Exercise description ▸ Please copy exactly the part of the records below that opens with the line containing "N24D near target" and closes with the line containing "Both positions lay", leaving out any pictures.

### Available data

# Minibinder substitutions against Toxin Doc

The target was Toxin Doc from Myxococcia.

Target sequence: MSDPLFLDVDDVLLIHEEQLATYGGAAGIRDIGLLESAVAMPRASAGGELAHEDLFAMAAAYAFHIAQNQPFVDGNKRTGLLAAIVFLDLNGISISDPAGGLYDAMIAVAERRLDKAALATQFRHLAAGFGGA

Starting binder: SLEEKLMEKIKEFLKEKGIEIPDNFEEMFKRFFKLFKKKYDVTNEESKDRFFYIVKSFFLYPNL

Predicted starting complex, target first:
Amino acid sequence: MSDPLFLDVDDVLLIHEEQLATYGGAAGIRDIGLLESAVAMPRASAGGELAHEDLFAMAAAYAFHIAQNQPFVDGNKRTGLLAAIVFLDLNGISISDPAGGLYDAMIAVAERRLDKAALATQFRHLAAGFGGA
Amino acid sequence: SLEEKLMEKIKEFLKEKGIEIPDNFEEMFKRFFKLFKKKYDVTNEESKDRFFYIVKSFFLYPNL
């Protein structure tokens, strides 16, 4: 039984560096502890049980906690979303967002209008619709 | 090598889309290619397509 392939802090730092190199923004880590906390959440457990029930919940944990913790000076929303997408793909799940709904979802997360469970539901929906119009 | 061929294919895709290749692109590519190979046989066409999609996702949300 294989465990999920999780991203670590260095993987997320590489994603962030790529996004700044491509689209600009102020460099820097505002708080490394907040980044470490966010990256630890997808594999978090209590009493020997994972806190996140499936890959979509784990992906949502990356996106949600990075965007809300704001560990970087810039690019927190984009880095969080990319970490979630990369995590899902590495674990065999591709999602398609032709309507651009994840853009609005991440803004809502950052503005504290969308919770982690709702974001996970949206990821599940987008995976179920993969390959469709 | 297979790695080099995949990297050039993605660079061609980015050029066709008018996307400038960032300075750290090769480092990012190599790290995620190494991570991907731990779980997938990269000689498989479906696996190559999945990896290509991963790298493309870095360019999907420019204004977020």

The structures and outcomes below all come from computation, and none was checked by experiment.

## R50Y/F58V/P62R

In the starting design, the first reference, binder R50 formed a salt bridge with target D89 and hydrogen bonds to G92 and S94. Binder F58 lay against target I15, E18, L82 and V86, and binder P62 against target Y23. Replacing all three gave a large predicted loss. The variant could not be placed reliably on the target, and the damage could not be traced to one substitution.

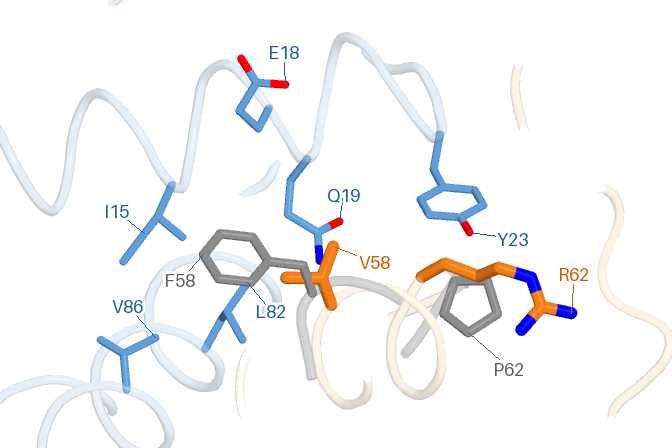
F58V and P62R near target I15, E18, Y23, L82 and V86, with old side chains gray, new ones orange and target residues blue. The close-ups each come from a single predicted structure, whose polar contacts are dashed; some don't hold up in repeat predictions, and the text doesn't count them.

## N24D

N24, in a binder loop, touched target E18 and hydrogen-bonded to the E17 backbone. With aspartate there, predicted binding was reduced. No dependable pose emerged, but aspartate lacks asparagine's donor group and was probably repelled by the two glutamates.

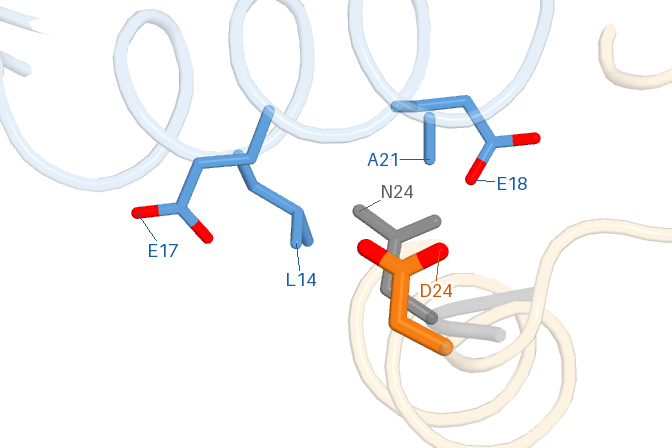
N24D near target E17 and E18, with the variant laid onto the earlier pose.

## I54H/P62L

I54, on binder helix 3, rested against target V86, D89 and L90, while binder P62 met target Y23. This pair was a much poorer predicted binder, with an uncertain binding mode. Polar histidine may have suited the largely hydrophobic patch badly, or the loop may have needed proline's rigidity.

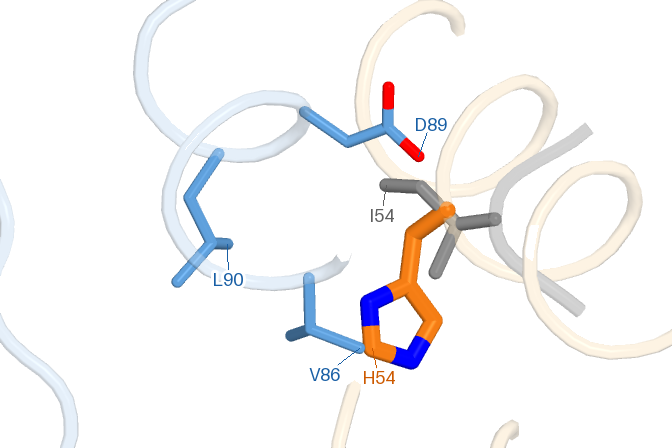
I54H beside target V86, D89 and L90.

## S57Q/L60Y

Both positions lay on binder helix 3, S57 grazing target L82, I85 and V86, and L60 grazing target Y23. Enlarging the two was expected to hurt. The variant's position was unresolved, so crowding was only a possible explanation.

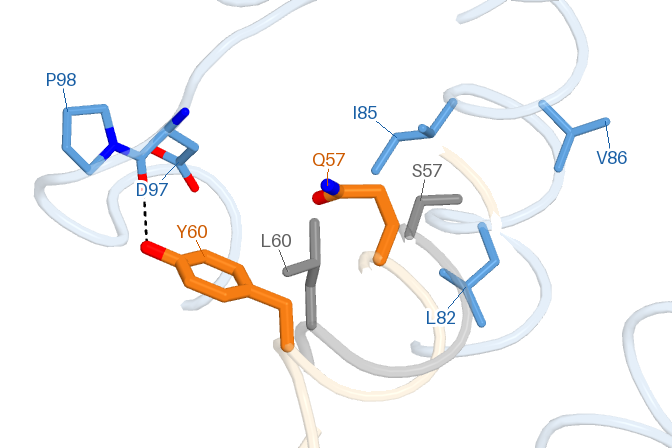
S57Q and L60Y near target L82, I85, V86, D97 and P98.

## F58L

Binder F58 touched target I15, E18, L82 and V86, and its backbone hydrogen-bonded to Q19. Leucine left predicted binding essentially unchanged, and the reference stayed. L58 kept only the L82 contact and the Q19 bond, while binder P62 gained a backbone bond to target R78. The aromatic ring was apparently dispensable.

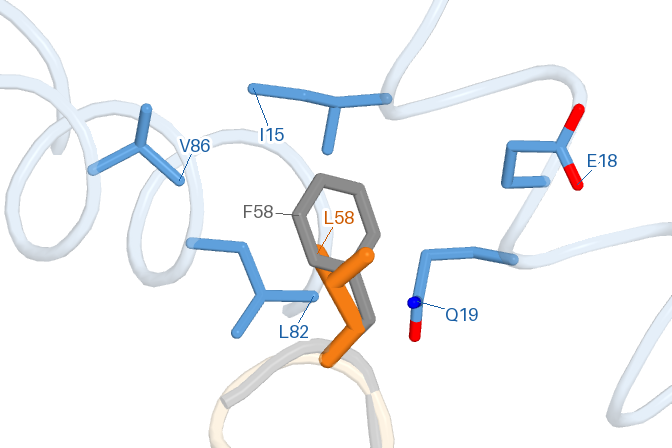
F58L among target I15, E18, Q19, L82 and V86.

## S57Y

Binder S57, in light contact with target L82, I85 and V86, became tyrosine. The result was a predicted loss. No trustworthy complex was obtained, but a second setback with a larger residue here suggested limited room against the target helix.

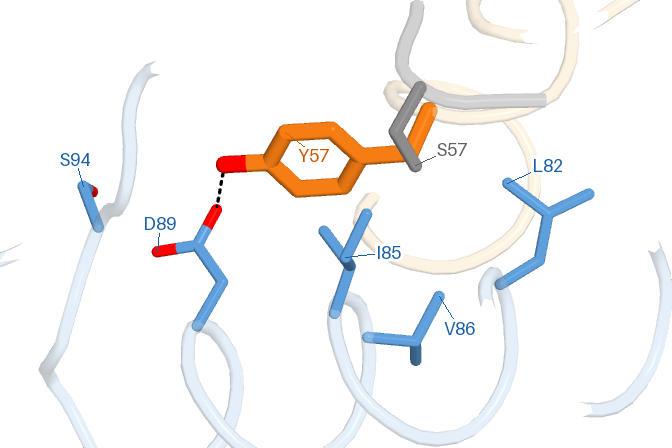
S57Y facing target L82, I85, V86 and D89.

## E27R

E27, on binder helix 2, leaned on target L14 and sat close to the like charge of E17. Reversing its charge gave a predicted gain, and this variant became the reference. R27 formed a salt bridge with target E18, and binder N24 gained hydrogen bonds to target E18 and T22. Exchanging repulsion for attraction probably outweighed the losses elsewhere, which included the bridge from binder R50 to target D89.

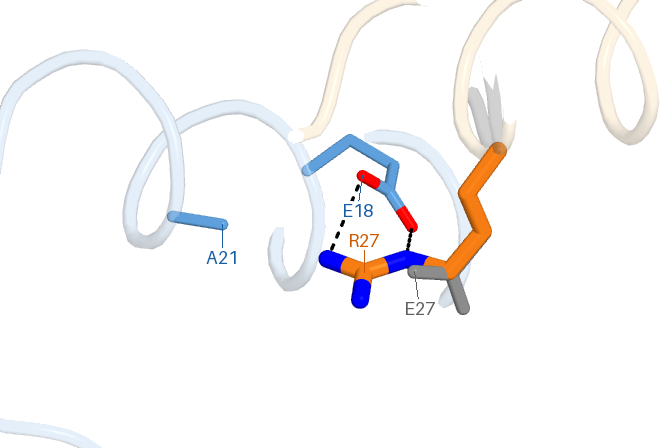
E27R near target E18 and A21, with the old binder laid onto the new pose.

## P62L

######
### Available data

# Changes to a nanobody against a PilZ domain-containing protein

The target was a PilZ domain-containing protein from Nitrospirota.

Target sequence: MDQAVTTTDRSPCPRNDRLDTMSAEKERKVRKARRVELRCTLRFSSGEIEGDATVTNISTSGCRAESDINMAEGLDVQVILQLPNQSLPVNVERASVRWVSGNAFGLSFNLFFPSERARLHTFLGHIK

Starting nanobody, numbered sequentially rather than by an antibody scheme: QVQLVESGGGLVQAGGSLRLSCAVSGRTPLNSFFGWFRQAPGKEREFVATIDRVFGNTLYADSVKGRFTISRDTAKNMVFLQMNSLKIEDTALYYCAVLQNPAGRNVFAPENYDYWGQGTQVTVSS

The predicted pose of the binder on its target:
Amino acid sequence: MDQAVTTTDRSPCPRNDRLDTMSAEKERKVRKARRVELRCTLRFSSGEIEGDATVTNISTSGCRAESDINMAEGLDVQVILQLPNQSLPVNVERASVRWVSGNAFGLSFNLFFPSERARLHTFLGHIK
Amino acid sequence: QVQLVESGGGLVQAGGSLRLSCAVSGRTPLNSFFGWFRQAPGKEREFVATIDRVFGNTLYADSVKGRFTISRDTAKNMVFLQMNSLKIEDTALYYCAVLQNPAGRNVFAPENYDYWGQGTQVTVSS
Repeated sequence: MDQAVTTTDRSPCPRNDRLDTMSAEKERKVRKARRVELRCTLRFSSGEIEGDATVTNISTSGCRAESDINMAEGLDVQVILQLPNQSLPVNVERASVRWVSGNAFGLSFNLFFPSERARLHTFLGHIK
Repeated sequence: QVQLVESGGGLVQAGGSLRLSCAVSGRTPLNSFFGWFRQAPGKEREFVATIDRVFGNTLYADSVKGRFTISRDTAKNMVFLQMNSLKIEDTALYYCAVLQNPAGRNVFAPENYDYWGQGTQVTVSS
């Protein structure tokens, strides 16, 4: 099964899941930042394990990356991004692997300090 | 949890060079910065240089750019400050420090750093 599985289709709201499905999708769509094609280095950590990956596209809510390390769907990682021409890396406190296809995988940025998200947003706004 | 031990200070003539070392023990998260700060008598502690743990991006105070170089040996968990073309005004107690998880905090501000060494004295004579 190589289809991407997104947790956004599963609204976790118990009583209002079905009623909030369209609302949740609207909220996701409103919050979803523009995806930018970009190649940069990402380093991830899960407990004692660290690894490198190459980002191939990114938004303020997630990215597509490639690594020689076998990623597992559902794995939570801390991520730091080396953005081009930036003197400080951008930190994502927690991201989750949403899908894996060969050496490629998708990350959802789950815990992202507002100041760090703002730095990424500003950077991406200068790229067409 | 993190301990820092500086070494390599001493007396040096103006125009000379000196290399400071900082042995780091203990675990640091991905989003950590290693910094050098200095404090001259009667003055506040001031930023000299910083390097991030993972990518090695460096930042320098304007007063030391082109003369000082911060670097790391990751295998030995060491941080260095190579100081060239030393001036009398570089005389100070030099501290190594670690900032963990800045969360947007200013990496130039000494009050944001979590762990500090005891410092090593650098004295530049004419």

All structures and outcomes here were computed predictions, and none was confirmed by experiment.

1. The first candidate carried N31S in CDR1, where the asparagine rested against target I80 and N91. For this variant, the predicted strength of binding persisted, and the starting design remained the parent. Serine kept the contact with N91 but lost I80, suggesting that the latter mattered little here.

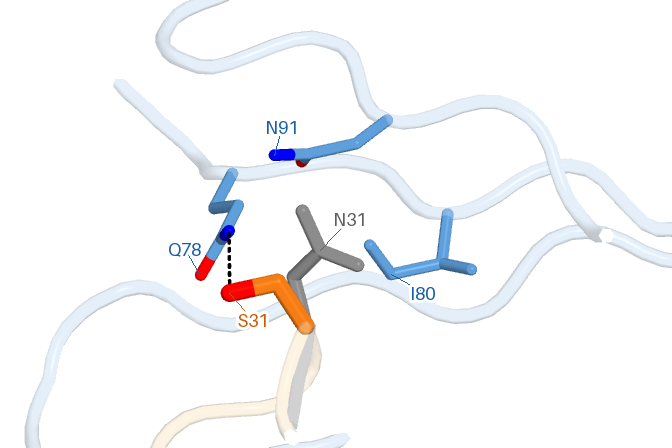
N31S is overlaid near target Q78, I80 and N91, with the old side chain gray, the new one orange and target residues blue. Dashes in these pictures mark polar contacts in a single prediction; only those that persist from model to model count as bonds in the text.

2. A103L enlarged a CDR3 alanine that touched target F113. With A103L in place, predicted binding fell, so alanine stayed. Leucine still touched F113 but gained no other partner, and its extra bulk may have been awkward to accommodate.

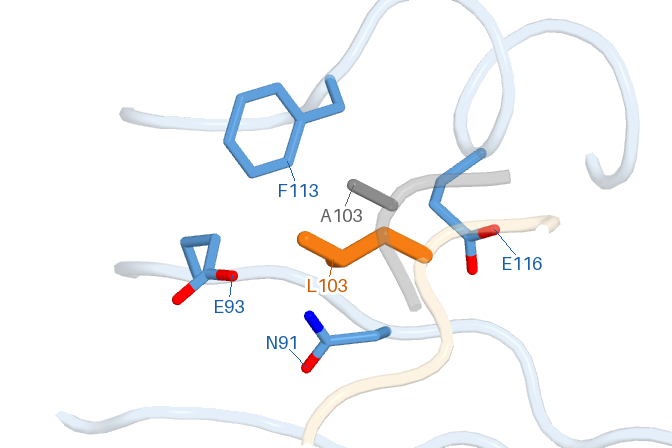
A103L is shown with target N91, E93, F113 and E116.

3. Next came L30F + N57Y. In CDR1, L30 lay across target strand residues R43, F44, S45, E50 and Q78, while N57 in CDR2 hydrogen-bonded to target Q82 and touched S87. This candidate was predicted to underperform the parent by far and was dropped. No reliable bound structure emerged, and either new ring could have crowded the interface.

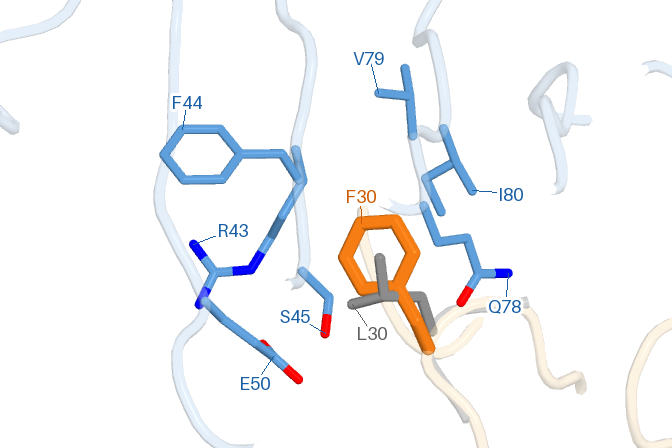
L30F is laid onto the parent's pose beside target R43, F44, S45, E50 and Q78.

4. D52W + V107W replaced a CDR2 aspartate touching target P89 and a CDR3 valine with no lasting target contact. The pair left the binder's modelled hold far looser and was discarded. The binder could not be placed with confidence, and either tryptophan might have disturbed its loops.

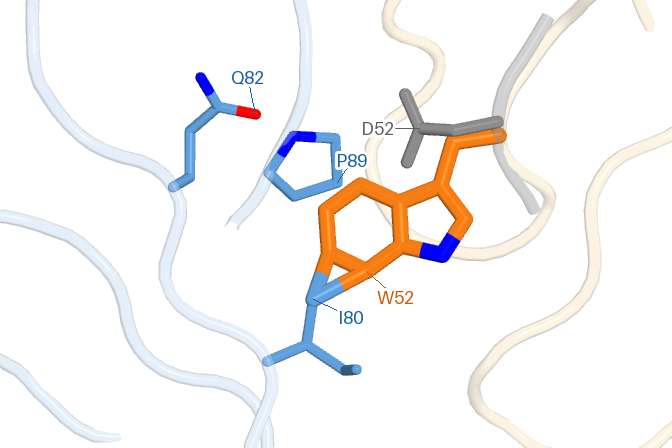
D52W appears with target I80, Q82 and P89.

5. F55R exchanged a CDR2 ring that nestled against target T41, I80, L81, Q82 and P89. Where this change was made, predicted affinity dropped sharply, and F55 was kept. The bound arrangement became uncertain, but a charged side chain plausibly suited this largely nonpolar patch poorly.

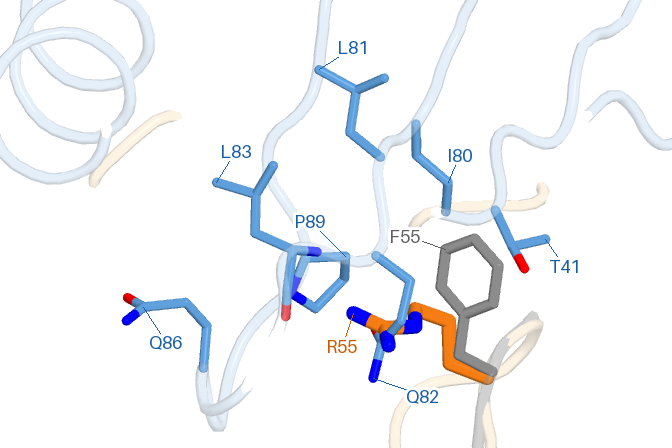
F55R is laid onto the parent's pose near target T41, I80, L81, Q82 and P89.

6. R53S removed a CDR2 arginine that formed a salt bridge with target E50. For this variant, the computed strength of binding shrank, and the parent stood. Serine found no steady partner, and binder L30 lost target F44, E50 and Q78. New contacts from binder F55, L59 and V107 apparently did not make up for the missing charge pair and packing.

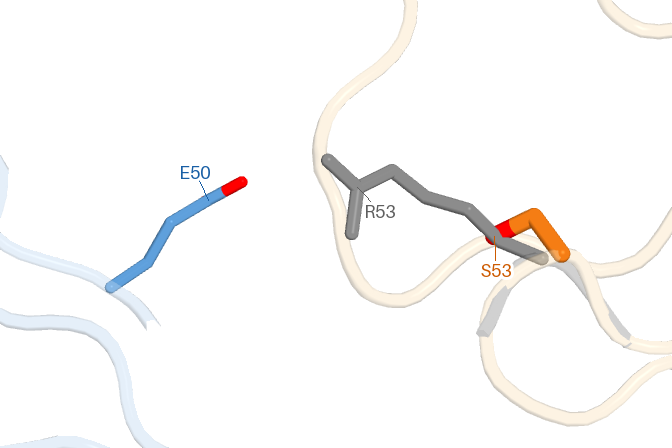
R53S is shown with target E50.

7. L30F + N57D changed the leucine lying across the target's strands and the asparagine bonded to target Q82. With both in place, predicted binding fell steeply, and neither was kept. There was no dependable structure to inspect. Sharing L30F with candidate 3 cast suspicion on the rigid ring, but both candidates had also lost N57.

######
### Available data

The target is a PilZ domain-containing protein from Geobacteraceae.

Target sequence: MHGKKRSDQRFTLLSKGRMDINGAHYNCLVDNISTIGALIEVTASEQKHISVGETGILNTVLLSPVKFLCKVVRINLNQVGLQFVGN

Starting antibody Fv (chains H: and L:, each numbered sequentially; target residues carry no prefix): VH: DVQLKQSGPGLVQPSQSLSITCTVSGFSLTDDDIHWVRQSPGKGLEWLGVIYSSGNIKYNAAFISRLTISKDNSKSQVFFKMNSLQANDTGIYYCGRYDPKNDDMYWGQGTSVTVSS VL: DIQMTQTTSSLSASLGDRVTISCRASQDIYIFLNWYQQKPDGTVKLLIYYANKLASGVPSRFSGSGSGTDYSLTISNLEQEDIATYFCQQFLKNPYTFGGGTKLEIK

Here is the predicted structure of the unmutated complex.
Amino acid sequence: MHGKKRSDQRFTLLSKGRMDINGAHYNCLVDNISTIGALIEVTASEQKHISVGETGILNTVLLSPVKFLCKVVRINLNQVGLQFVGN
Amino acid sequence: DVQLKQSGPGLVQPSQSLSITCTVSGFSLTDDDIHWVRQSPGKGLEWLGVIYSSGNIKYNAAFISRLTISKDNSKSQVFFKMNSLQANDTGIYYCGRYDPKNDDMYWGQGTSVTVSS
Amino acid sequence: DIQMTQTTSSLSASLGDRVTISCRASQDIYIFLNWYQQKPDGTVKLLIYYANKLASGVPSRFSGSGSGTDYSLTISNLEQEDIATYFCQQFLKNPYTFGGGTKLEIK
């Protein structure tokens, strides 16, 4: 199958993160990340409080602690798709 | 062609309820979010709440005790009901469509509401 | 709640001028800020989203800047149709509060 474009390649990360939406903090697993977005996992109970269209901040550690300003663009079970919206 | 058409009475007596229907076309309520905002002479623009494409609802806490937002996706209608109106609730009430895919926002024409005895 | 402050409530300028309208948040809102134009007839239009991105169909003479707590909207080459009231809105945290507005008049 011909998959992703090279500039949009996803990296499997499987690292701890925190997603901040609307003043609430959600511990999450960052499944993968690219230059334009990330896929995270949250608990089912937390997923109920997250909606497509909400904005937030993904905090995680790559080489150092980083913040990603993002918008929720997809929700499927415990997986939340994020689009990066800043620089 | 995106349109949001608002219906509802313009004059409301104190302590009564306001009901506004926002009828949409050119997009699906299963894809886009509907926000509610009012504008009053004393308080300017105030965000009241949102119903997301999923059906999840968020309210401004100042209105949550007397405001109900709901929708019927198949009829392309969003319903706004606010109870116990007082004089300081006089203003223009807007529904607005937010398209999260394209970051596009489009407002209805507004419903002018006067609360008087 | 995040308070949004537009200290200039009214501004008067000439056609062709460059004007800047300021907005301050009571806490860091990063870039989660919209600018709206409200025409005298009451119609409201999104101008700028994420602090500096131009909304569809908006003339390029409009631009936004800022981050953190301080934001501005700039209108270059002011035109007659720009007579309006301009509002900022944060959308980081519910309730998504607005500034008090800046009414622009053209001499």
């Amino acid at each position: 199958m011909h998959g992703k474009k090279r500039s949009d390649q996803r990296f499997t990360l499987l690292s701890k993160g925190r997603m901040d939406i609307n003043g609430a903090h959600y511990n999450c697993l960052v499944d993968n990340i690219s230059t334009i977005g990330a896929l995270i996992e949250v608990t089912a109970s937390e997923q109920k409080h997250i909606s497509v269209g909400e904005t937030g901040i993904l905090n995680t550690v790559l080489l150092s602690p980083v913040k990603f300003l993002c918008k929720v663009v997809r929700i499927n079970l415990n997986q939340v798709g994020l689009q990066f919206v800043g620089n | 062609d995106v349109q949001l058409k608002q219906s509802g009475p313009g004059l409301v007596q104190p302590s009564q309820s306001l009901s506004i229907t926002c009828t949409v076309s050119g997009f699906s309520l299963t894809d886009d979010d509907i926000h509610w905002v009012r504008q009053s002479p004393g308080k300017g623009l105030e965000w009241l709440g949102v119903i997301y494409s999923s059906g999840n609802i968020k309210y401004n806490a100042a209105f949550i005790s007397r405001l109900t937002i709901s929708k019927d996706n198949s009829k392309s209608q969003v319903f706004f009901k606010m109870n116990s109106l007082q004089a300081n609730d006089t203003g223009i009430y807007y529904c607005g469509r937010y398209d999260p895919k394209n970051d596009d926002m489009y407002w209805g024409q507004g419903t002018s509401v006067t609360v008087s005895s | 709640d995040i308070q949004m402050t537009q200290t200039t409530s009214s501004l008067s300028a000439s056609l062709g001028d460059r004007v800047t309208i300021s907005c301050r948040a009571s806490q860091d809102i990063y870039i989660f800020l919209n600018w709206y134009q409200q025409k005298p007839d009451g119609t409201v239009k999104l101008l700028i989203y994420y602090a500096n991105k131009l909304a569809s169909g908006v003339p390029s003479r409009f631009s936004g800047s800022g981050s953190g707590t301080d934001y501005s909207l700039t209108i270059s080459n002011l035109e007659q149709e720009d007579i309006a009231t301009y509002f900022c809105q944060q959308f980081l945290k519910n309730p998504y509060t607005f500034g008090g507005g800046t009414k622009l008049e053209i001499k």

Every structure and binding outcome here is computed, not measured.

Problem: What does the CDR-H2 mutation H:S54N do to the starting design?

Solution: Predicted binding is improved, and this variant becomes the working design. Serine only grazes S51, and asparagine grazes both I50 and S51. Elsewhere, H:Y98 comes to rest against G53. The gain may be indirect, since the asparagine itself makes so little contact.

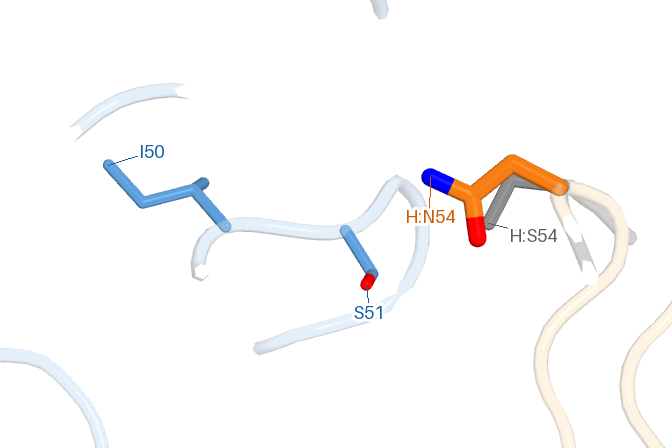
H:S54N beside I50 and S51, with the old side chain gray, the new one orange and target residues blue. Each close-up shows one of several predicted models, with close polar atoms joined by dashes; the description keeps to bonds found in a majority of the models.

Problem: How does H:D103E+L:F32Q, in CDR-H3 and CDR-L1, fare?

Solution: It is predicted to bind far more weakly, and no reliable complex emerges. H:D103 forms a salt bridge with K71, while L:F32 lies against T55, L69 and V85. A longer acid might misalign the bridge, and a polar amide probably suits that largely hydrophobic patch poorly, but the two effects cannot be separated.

######

Output for this exercise ▸
N24D near target E17 and E18, with the variant laid onto the earlier pose.

## I54H/P62L

I54, on binder helix 3, rested against target V86, D89 and L90, while binder P62 met target Y23. This pair was a much poorer predicted binder, with an uncertain binding mode. Polar histidine may have suited the largely hydrophobic patch badly, or the loop may have needed proline's rigidity.

I54H beside target V86, D89 and L90.

## S57Q/L60Y

Both positions lay on binder helix 3, S57 grazing target L82, I85 and V86, and L60 grazing target Y23. Enlarging the two was expected to hurt. The variant's position was unresolved, so crowding was only a possible explanation.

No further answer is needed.